◆ **TASK DIRECTIONS**:
Look through the listing below for the string "Salibaculum". Show each line where it occurs.

◆ **RAW DATA**:
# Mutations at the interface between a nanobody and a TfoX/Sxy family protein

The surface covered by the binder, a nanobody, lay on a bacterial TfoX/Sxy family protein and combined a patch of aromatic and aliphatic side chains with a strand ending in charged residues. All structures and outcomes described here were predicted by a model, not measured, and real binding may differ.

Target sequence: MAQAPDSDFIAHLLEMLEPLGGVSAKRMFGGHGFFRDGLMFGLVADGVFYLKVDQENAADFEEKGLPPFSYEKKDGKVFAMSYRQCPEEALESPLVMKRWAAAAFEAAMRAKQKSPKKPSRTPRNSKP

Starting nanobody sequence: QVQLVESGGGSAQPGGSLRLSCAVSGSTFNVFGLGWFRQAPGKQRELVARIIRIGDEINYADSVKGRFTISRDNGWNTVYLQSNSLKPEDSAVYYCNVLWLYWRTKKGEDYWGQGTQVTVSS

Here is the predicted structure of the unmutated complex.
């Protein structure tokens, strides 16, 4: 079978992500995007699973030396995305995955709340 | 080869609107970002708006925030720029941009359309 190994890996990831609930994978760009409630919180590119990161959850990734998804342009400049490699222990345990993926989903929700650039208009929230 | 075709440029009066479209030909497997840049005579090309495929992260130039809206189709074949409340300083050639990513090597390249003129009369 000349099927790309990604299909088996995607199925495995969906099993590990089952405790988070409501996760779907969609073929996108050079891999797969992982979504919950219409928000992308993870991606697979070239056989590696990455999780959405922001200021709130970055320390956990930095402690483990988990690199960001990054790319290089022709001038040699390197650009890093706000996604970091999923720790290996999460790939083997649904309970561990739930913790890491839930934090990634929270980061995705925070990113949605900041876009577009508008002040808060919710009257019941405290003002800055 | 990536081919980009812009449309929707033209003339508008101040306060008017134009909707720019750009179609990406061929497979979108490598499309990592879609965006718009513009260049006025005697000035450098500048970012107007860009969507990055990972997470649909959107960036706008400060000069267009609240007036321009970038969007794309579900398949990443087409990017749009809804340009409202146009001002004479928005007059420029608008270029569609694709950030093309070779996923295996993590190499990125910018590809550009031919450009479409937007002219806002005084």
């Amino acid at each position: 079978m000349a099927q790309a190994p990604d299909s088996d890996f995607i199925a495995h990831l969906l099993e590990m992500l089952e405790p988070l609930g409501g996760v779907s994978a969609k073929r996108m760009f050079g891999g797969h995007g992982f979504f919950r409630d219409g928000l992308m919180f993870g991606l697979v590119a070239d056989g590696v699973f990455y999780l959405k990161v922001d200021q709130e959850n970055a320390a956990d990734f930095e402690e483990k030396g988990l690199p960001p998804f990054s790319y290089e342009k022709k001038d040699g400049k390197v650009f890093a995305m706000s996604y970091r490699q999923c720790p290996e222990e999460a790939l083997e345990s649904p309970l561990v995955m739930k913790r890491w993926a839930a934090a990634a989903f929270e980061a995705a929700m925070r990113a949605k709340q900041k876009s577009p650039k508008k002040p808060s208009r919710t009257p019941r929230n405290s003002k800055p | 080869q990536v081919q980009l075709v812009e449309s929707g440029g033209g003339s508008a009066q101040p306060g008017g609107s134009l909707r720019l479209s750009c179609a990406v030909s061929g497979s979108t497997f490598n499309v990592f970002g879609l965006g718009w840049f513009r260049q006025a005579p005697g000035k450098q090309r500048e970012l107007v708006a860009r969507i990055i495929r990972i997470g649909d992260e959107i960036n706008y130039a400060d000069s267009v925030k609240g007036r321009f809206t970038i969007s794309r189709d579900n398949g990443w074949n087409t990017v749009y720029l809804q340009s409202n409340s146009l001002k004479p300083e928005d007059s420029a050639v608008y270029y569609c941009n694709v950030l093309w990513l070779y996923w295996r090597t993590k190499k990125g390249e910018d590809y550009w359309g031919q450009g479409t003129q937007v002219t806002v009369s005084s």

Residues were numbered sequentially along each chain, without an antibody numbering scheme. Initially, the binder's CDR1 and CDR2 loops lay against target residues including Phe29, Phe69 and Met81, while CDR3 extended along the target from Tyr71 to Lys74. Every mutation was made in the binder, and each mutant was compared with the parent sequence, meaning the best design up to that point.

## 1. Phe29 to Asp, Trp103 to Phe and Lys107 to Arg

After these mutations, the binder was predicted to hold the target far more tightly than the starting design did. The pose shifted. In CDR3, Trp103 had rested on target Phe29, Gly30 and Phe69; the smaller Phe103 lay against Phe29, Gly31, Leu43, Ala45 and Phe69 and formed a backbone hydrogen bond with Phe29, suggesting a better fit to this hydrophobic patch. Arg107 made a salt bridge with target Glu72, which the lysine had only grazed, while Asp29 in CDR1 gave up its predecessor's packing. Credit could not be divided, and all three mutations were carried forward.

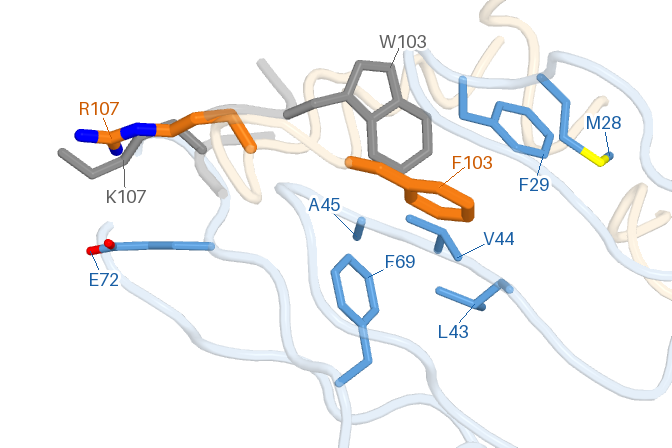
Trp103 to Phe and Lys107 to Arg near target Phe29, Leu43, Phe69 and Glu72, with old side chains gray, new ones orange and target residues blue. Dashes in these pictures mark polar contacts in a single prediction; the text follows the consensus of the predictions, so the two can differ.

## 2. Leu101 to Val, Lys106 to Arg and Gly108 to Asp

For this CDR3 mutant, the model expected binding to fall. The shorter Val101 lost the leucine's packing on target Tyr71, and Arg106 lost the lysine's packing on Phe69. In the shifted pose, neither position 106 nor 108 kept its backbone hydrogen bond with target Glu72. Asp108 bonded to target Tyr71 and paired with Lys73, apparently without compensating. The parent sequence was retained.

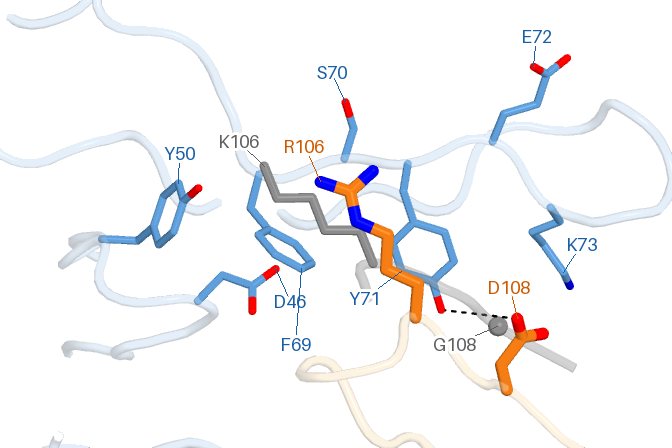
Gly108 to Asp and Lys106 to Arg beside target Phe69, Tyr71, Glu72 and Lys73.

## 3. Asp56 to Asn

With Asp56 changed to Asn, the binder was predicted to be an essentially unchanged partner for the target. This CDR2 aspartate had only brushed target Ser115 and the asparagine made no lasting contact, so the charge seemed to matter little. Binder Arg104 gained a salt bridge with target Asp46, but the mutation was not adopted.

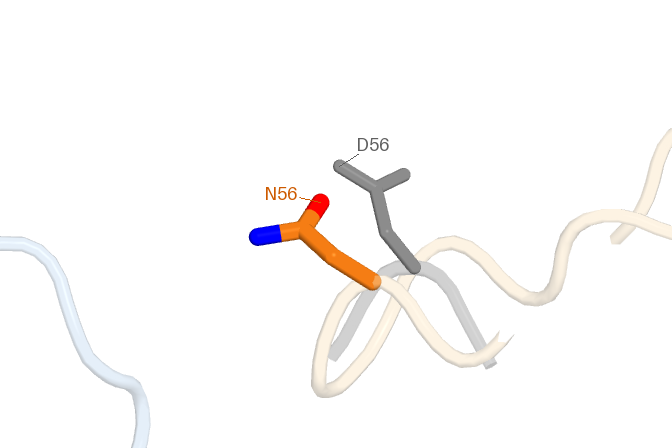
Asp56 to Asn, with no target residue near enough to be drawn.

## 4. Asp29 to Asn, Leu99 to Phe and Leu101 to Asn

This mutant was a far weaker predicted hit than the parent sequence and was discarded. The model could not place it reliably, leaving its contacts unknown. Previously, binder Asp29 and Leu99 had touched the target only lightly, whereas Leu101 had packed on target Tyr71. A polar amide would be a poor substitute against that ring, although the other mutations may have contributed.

---

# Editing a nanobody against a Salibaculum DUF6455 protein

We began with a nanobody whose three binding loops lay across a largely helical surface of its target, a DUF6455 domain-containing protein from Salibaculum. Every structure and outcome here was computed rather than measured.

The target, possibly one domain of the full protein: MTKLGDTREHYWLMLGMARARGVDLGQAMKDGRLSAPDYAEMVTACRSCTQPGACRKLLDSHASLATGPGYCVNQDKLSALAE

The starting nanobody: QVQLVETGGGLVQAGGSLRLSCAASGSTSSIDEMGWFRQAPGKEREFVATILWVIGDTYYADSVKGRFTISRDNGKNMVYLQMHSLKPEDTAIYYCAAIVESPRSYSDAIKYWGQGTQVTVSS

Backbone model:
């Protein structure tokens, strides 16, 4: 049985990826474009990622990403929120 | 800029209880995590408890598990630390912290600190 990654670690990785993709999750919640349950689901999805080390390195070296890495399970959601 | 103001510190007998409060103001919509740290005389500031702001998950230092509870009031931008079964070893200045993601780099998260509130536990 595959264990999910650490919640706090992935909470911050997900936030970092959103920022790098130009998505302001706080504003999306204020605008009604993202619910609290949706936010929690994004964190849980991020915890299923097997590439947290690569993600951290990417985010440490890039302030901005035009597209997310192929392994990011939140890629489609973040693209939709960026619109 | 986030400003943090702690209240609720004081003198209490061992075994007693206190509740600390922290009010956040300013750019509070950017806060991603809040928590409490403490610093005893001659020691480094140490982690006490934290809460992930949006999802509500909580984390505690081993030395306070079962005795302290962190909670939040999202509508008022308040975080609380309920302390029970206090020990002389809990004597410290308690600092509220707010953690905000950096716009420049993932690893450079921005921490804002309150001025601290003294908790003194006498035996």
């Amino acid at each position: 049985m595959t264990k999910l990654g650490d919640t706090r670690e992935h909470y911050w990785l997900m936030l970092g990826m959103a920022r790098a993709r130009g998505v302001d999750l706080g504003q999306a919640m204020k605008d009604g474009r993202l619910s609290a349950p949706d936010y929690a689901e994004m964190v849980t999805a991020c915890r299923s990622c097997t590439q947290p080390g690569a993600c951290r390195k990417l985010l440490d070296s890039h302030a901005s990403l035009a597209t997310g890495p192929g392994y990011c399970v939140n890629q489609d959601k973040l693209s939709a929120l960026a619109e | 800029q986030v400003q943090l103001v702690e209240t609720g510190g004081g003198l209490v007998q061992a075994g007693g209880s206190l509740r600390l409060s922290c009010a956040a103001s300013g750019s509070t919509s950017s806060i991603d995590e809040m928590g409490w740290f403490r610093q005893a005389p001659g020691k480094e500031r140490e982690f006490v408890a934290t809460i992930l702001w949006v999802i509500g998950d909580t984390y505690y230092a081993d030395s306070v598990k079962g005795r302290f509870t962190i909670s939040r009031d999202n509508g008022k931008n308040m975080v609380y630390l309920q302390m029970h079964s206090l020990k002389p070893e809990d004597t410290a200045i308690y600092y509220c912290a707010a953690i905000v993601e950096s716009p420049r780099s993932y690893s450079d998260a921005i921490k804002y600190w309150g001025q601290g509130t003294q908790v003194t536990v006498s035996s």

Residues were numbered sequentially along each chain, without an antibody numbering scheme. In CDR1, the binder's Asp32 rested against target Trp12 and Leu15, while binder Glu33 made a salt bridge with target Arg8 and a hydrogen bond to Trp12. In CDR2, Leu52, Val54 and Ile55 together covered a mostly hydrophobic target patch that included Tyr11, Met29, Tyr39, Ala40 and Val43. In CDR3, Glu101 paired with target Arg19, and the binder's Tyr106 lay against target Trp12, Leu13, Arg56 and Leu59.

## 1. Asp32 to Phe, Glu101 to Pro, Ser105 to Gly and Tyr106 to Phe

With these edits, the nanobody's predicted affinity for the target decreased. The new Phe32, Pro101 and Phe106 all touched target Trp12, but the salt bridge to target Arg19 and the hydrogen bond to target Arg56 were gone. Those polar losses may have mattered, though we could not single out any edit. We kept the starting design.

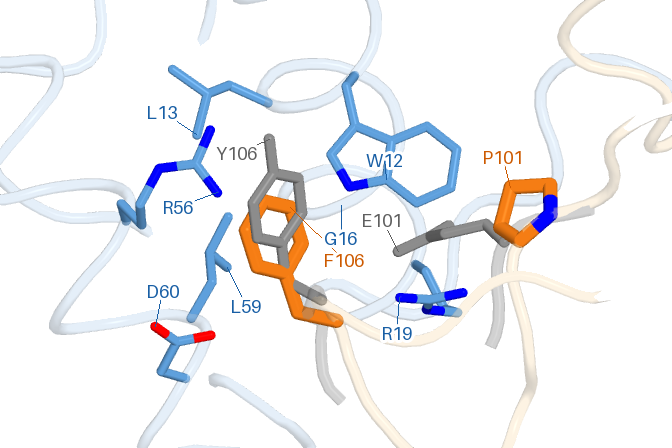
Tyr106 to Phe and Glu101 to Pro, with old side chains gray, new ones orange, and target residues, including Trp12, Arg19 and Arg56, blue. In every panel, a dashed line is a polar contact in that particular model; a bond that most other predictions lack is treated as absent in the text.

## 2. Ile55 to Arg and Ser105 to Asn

◆ **RESULT OF THE TASK**:
# Editing a nanobody against a Salibaculum DUF6455 protein
We began with a nanobody whose three binding loops lay across a largely helical surface of its target, a DUF6455 domain-containing protein from Salibaculum. Every structure and outcome here was computed rather than measured.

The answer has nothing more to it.